━━ Data excerpts
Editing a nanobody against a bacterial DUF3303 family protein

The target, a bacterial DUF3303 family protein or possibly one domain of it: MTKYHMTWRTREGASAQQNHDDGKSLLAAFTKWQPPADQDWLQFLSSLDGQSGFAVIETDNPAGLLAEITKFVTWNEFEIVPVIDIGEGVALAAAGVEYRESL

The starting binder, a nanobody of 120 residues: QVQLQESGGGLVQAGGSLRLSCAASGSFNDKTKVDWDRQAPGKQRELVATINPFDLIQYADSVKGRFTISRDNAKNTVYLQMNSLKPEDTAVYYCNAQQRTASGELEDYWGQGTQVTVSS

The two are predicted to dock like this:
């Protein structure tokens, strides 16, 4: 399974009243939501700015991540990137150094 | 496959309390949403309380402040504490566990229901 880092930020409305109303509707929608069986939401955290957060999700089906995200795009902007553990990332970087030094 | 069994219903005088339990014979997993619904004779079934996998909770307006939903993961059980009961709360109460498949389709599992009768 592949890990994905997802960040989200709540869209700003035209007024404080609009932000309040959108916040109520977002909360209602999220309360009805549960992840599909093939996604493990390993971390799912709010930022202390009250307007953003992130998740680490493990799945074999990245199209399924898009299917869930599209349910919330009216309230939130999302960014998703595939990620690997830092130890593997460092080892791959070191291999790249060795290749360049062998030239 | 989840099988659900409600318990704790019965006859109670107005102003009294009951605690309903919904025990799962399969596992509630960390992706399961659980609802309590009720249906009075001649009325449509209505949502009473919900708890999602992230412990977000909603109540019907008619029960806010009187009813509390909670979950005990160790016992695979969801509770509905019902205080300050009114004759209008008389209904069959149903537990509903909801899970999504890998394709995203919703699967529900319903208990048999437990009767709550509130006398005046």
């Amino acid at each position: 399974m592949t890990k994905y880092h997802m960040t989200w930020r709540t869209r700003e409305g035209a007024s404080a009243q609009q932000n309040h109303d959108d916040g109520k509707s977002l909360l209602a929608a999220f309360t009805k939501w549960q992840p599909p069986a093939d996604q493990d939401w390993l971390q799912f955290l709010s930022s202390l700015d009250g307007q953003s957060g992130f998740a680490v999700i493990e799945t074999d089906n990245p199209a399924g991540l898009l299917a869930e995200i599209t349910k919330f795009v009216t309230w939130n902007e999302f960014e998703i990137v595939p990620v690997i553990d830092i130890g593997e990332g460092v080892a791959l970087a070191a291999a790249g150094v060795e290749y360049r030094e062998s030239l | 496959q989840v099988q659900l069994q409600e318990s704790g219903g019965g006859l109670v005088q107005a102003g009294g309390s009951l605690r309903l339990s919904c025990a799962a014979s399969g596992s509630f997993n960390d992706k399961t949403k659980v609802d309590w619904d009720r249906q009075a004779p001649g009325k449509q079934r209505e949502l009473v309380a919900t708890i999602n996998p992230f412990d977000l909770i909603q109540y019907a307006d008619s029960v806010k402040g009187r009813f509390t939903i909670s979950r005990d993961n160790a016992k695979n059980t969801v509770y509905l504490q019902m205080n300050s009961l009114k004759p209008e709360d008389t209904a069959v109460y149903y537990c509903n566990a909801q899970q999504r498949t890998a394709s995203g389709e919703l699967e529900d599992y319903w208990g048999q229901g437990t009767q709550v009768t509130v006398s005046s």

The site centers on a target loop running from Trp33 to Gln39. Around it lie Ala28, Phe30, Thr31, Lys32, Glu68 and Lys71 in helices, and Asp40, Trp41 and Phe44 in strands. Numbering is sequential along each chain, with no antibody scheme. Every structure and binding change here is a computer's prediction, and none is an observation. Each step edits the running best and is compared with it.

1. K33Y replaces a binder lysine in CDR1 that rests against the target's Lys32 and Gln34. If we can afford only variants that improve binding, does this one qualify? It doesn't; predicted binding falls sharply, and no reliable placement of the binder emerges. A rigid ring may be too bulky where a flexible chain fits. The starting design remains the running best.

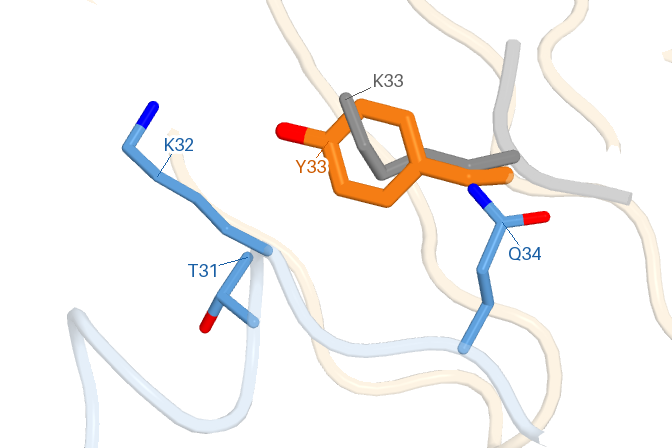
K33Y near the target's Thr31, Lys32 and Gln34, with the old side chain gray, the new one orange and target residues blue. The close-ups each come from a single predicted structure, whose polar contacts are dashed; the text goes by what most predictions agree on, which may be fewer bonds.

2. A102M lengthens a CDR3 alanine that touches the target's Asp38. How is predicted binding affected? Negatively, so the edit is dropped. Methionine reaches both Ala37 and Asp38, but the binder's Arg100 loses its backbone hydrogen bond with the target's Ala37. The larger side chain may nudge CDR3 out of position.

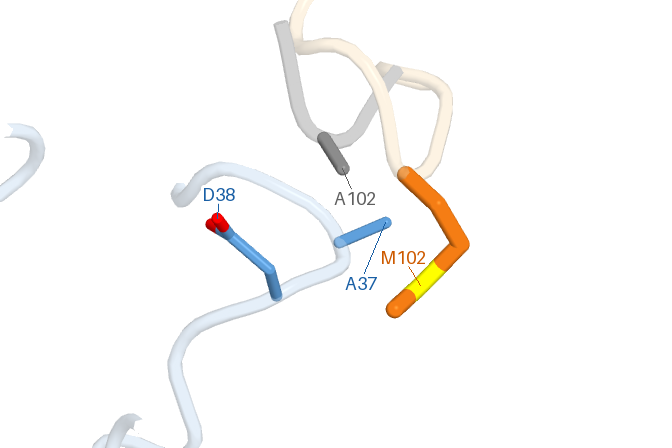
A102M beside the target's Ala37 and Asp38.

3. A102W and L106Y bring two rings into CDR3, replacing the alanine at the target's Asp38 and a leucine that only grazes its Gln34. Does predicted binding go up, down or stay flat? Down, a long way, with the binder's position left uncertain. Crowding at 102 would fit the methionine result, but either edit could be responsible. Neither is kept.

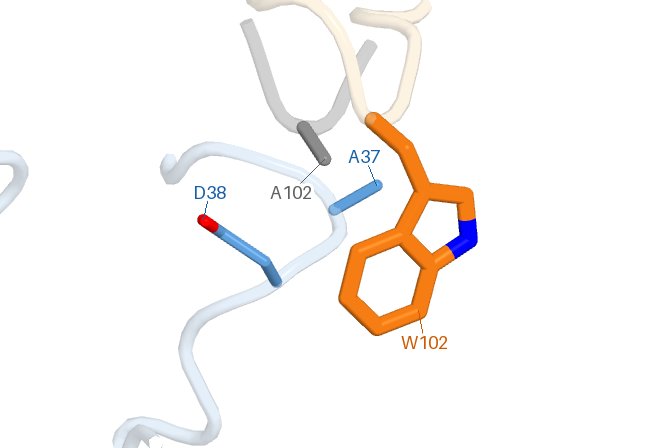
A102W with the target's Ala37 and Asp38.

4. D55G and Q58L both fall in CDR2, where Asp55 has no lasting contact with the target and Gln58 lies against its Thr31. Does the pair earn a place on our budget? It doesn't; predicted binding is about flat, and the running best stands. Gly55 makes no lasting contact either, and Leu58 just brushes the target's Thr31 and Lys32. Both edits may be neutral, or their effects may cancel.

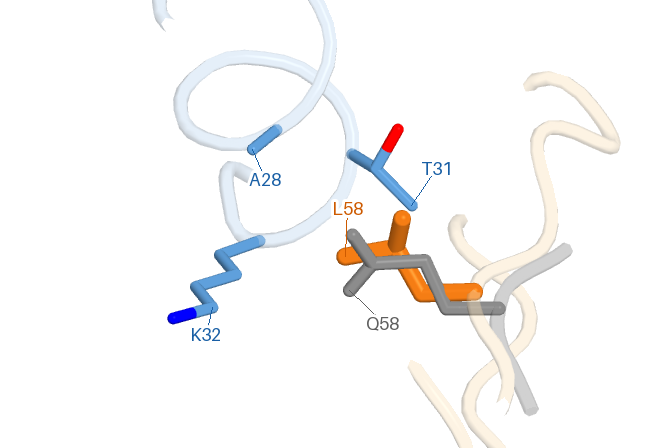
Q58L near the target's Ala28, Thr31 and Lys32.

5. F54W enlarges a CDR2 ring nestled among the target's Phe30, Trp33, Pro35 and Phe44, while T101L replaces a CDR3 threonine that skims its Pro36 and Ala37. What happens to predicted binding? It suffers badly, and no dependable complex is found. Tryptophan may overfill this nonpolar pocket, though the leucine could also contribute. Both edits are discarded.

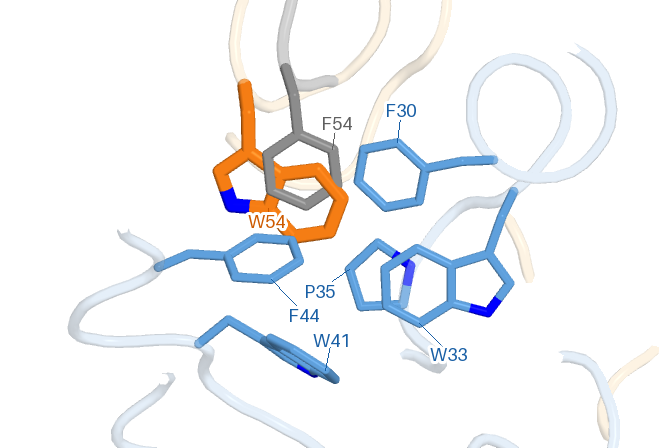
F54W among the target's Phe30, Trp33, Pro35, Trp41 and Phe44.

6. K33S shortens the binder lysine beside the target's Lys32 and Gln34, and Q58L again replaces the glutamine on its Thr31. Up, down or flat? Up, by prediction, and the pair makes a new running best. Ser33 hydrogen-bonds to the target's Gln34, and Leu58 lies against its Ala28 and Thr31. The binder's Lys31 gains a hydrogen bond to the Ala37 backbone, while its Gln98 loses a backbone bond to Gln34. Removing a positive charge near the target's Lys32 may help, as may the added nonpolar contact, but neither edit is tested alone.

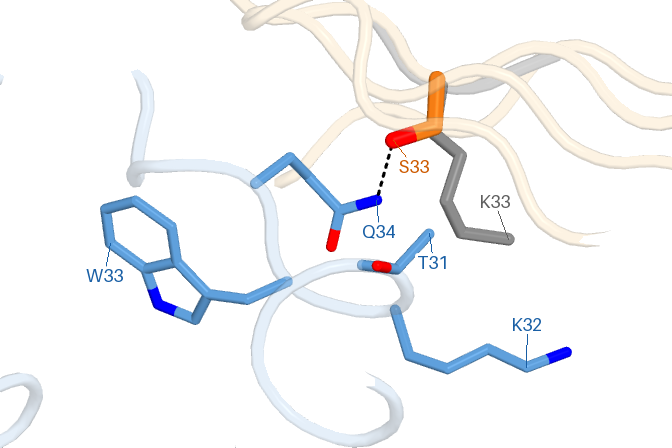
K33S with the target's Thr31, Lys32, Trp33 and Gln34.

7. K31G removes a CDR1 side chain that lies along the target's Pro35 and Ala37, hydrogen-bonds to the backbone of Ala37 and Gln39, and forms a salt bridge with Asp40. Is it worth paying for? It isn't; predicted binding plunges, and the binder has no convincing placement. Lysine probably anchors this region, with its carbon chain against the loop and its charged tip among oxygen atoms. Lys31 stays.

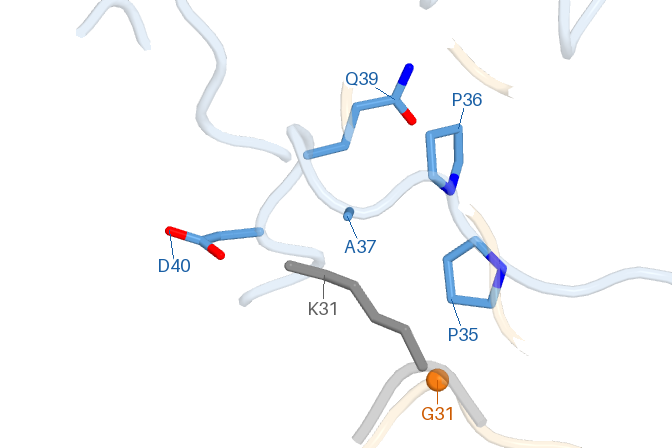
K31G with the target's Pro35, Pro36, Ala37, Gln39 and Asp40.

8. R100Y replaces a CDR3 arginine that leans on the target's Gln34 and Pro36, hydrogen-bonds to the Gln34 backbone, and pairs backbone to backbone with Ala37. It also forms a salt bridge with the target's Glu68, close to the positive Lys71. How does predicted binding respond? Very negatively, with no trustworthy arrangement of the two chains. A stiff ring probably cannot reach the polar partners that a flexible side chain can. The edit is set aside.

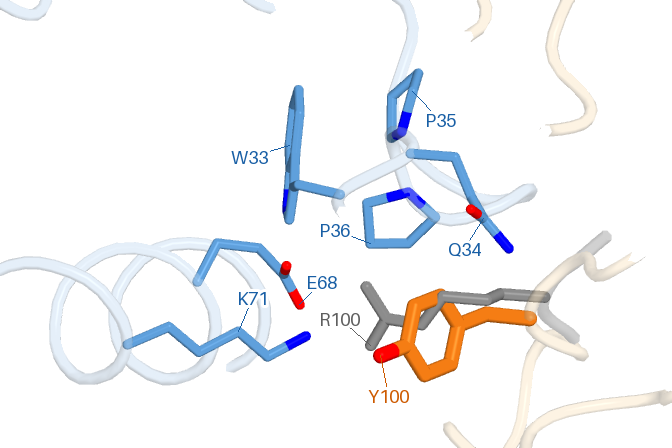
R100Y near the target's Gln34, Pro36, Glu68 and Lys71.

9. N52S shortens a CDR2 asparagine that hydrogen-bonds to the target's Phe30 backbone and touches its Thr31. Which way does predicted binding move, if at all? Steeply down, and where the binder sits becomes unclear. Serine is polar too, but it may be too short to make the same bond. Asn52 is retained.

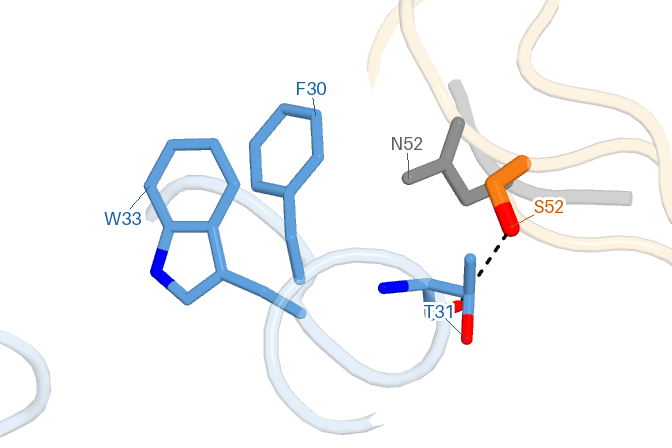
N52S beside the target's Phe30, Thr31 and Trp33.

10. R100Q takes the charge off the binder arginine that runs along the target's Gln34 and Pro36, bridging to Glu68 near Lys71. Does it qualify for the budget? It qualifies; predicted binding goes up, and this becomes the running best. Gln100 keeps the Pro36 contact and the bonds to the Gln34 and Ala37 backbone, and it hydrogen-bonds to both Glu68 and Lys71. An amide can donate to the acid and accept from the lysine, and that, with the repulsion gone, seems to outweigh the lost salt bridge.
━━━━
Set down again, exactly, every line above from the one with "3. A102W and" down to the one with "F54W among the", both ends included. No pictures, and nothing else.

• _Result of the exercise_:
3. A102W and L106Y bring two rings into CDR3, replacing the alanine at the target's Asp38 and a leucine that only grazes its Gln34. Does predicted binding go up, down or stay flat? Down, a long way, with the binder's position left uncertain. Crowding at 102 would fit the methionine result, but either edit could be responsible. Neither is kept.

A102W with the target's Ala37 and Asp38.

4. D55G and Q58L both fall in CDR2, where Asp55 has no lasting contact with the target and Gln58 lies against its Thr31. Does the pair earn a place on our budget? It doesn't; predicted binding is about flat, and the running best stands. Gly55 makes no lasting contact either, and Leu58 just brushes the target's Thr31 and Lys32. Both edits may be neutral, or their effects may cancel.

Q58L near the target's Ala28, Thr31 and Lys32.

5. F54W enlarges a CDR2 ring nestled among the target's Phe30, Trp33, Pro35 and Phe44, while T101L replaces a CDR3 threonine that skims its Pro36 and Ala37. What happens to predicted binding? It suffers badly, and no dependable complex is found. Tryptophan may overfill this nonpolar pocket, though the leucine could also contribute. Both edits are discarded.

F54W among the target's Phe30, Trp33, Pro35, Trp41 and Phe44.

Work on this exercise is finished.